--- Records supplied Enclosed Below ---

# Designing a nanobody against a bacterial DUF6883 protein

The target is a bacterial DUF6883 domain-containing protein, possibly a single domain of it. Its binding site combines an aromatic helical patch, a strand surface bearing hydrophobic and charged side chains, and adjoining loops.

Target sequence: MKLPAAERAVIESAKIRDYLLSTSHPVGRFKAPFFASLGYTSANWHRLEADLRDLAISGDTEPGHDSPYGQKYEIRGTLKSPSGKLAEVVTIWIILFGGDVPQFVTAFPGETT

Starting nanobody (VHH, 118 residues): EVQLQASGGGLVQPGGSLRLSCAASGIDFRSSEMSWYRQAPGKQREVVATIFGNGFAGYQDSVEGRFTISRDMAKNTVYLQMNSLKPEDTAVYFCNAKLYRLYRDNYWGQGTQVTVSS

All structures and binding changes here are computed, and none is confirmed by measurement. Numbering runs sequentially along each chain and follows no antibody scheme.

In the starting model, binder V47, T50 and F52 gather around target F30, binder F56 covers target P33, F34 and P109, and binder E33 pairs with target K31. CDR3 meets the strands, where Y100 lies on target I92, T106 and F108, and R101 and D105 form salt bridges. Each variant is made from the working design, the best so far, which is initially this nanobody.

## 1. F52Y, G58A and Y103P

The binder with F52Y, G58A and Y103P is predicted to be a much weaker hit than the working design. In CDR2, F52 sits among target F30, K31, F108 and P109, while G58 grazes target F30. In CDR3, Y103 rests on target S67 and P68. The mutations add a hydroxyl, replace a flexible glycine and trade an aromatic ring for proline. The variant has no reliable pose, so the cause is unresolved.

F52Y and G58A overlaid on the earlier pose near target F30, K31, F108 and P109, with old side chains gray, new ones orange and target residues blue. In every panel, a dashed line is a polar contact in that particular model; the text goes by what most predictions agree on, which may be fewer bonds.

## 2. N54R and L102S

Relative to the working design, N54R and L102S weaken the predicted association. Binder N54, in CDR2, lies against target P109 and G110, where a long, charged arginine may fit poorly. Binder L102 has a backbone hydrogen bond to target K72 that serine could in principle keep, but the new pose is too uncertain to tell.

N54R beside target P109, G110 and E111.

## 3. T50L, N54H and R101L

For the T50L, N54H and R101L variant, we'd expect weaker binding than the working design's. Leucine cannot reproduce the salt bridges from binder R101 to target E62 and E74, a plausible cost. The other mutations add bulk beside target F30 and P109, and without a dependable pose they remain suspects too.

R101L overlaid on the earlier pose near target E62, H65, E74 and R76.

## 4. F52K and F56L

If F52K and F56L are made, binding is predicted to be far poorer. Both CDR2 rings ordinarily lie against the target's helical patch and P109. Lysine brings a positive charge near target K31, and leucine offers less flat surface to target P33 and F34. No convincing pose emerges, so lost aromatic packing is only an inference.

--- End of Enclosed Records supplied ---

• Exercise:
The required response is a complete, exact copy of the records.

• Solution below:
# Designing a nanobody against a bacterial DUF6883 protein

The target is a bacterial DUF6883 domain-containing protein, possibly a single domain of it. Its binding site combines an aromatic helical patch, a strand surface bearing hydrophobic and charged side chains, and adjoining loops.

Target sequence: MKLPAAERAVIESAKIRDYLLSTSHPVGRFKAPFFASLGYTSANWHRLEADLRDLAISGDTEPGHDSPYGQKYEIRGTLKSPSGKLAEVVTIWIILFGGDVPQFVTAFPGETT

Starting nanobody (VHH, 118 residues): EVQLQASGGGLVQPGGSLRLSCAASGIDFRSSEMSWYRQAPGKQREVVATIFGNGFAGYQDSVEGRFTISRDMAKNTVYLQMNSLKPEDTAVYFCNAKLYRLYRDNYWGQGTQVTVSS

All structures and binding changes here are computed, and none is confirmed by measurement. Numbering runs sequentially along each chain and follows no antibody scheme.

In the starting model, binder V47, T50 and F52 gather around target F30, binder F56 covers target P33, F34 and P109, and binder E33 pairs with target K31. CDR3 meets the strands, where Y100 lies on target I92, T106 and F108, and R101 and D105 form salt bridges. Each variant is made from the working design, the best so far, which is initially this nanobody.

## 1. F52Y, G58A and Y103P

The binder with F52Y, G58A and Y103P is predicted to be a much weaker hit than the working design. In CDR2, F52 sits among target F30, K31, F108 and P109, while G58 grazes target F30. In CDR3, Y103 rests on target S67 and P68. The mutations add a hydroxyl, replace a flexible glycine and trade an aromatic ring for proline. The variant has no reliable pose, so the cause is unresolved.

F52Y and G58A overlaid on the earlier pose near target F30, K31, F108 and P109, with old side chains gray, new ones orange and target residues blue. In every panel, a dashed line is a polar contact in that particular model; the text goes by what most predictions agree on, which may be fewer bonds.

## 2. N54R and L102S

Relative to the working design, N54R and L102S weaken the predicted association. Binder N54, in CDR2, lies against target P109 and G110, where a long, charged arginine may fit poorly. Binder L102 has a backbone hydrogen bond to target K72 that serine could in principle keep, but the new pose is too uncertain to tell.

N54R beside target P109, G110 and E111.

## 3. T50L, N54H and R101L

For the T50L, N54H and R101L variant, we'd expect weaker binding than the working design's. Leucine cannot reproduce the salt bridges from binder R101 to target E62 and E74, a plausible cost. The other mutations add bulk beside target F30 and P109, and without a dependable pose they remain suspects too.

R101L overlaid on the earlier pose near target E62, H65, E74 and R76.

## 4. F52K and F56L

If F52K and F56L are made, binding is predicted to be far poorer. Both CDR2 rings ordinarily lie against the target's helical patch and P109. Lysine brings a positive charge near target K31, and leucine offers less flat surface to target P33 and F34. No convincing pose emerges, so lost aromatic packing is only an inference.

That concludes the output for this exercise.